A new type of home for otters is being tested by conservationists in Surrey to help safeguard their future.
The flat-pack holt is being tried out at the British Wildlife Centre near Godstone, and contains tunnels so otters can feel more secure.
Surrey Wildlife Trust worker Chris Matcham, who designed the holt, said it traps the animal's body heat to create a more cosy living space.
The holt, made of recycled plastic, has now attracted a tenant, named Minnie.
The lightweight home is roughly the size of a coffee table and has been designed to be flat-pack to make it easy to assemble.
Mr Matcham, otters and rivers project manager, added: "The flatpack design slots together easily and could be rolled out in urban spaces where the shelter that otters seek is in short supply.

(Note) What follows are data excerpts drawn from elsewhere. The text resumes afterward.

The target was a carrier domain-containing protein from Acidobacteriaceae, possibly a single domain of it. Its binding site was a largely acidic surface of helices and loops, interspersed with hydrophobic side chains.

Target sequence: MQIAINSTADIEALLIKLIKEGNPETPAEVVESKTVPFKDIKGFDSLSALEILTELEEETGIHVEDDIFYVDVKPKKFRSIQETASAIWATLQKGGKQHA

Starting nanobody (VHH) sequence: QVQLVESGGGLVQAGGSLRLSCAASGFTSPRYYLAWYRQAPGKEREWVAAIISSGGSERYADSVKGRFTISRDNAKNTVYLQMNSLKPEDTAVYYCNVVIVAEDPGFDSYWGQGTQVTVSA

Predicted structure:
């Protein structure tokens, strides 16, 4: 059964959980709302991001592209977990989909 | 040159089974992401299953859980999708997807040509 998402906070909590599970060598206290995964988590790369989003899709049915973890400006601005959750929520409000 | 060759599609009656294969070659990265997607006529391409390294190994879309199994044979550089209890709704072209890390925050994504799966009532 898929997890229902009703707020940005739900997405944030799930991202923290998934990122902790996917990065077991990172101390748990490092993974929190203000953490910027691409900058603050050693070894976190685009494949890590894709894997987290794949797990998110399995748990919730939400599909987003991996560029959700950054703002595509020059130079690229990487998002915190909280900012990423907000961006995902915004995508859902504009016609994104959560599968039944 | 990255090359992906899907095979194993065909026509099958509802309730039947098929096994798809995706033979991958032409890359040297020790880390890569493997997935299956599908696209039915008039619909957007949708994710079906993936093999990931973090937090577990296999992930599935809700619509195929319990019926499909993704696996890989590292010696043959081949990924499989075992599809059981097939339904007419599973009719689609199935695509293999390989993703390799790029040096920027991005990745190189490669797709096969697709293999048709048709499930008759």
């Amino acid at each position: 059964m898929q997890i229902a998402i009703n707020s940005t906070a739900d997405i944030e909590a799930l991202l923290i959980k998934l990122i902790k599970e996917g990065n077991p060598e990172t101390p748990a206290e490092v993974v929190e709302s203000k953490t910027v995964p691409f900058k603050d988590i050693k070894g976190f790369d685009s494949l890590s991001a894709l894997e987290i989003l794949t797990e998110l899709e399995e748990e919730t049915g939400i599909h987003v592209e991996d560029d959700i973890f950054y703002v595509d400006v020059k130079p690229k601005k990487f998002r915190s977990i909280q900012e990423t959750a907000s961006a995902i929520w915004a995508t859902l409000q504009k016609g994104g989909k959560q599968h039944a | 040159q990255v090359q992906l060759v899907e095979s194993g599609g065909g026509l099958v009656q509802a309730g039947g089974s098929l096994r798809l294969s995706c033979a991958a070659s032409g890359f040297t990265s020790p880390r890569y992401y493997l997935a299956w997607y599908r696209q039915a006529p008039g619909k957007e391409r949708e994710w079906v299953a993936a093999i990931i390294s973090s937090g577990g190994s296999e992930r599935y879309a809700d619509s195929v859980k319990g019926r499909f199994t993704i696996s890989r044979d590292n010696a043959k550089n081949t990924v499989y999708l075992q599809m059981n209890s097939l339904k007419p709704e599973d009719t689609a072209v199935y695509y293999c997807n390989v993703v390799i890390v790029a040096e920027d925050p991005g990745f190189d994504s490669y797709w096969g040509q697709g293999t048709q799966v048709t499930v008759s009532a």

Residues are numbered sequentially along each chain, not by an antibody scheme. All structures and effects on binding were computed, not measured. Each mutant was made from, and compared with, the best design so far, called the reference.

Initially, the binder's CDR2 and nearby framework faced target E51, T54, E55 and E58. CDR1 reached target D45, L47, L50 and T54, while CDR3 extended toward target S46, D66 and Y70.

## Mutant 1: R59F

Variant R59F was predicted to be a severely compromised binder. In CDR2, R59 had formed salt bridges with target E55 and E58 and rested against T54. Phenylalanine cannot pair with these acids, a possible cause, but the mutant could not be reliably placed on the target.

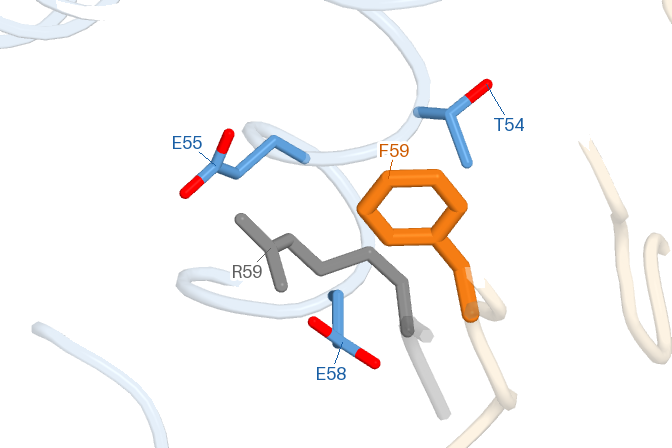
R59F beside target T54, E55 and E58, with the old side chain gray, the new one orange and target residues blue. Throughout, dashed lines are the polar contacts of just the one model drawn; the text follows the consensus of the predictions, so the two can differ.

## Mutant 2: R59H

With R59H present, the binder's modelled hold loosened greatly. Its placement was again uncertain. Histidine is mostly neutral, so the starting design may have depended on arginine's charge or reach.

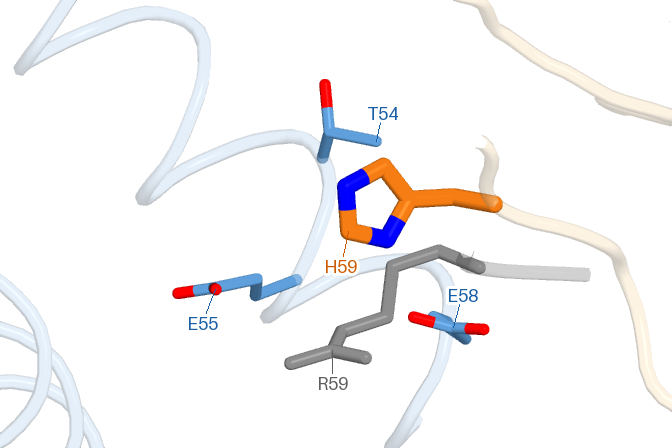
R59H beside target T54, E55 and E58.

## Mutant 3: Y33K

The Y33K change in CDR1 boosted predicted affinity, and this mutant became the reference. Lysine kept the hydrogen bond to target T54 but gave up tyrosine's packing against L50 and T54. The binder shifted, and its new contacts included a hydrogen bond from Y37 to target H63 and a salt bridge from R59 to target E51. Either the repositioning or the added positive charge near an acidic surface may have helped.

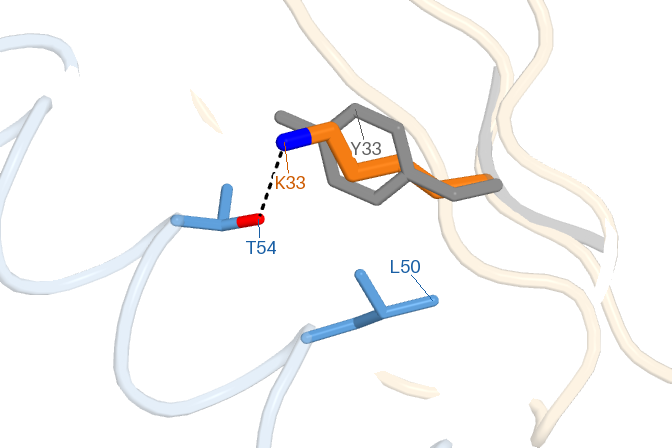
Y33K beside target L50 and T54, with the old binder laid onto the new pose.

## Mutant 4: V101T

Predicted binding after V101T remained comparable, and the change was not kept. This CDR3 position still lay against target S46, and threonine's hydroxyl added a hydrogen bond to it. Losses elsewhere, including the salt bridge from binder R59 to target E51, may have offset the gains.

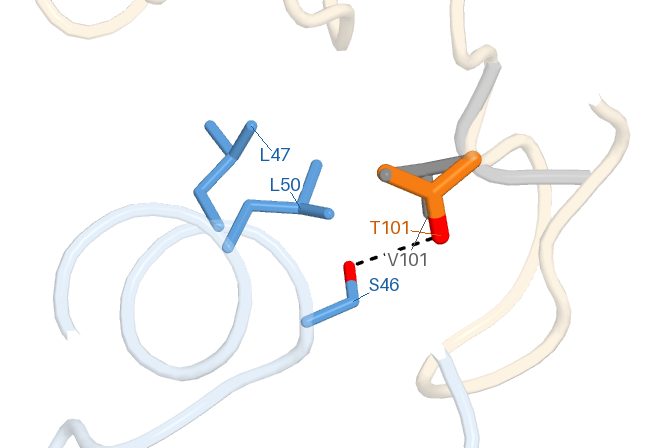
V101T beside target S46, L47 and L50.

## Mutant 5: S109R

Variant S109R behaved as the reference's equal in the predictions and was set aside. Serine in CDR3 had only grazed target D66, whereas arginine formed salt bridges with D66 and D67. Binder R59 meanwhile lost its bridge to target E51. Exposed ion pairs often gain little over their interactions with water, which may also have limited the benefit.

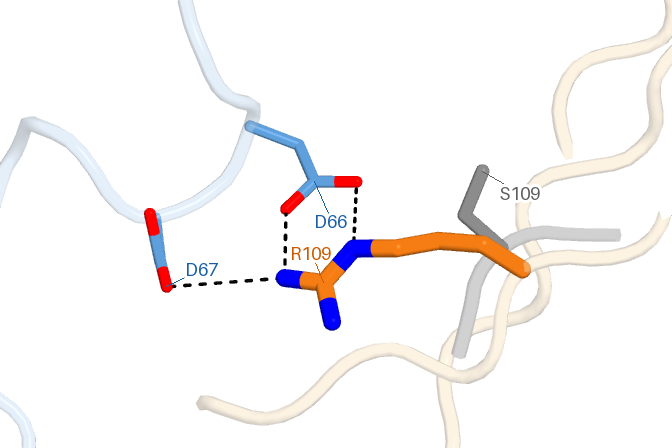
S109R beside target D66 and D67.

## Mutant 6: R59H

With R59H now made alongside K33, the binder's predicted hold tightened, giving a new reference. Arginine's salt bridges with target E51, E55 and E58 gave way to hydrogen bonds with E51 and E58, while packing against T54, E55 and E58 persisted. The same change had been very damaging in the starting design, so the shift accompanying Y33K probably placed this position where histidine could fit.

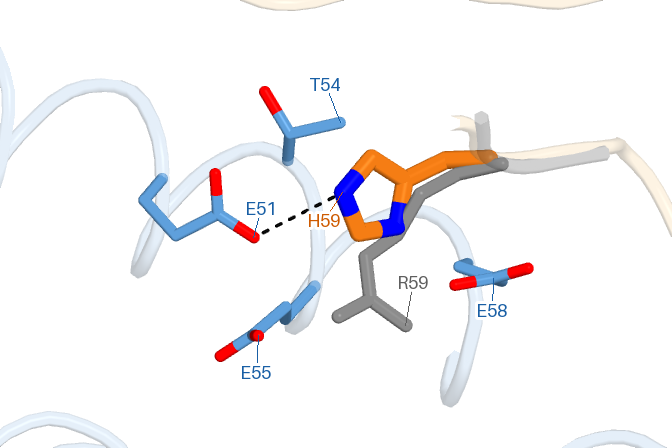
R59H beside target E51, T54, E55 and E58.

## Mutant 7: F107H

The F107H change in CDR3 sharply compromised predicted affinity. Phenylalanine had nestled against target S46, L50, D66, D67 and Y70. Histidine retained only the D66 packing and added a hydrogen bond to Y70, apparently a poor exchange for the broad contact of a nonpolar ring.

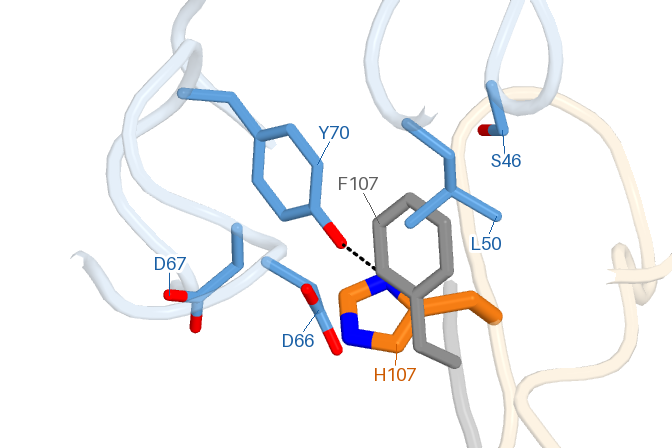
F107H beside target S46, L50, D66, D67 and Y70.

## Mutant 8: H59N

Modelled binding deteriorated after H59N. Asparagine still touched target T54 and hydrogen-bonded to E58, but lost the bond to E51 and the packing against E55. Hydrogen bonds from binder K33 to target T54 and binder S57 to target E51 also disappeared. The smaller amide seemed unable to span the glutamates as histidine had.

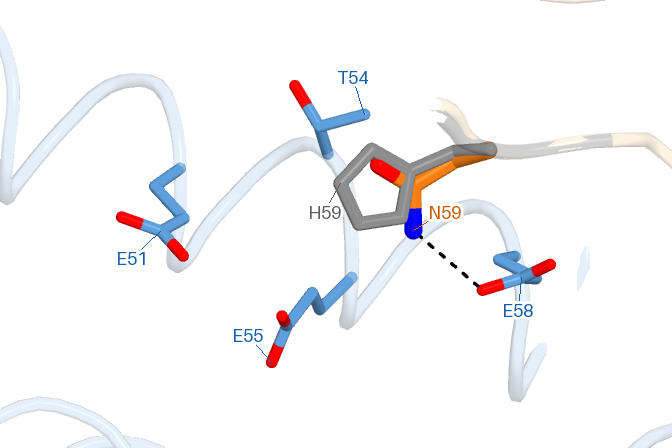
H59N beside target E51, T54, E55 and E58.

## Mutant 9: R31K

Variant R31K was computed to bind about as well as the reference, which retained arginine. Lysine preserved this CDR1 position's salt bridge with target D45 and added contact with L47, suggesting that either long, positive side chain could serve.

"Traditionally these artificial homes are made from logs which rot easily or concrete slabs which are heavy to lift and do not provide the otters with much warmth."
He says the holt contains tunnels to help the animals feel more secure.
"It is also large enough to house any otter cubs that might come along," he said.
The design was paid for by Thames Water.
Nick Clark, the company's conservation officer, said: "We know numbers of this elusive animal have increased as the water quality in our rivers and streams have improved and yet the man made otter homes in place at 30 of our sites stand empty."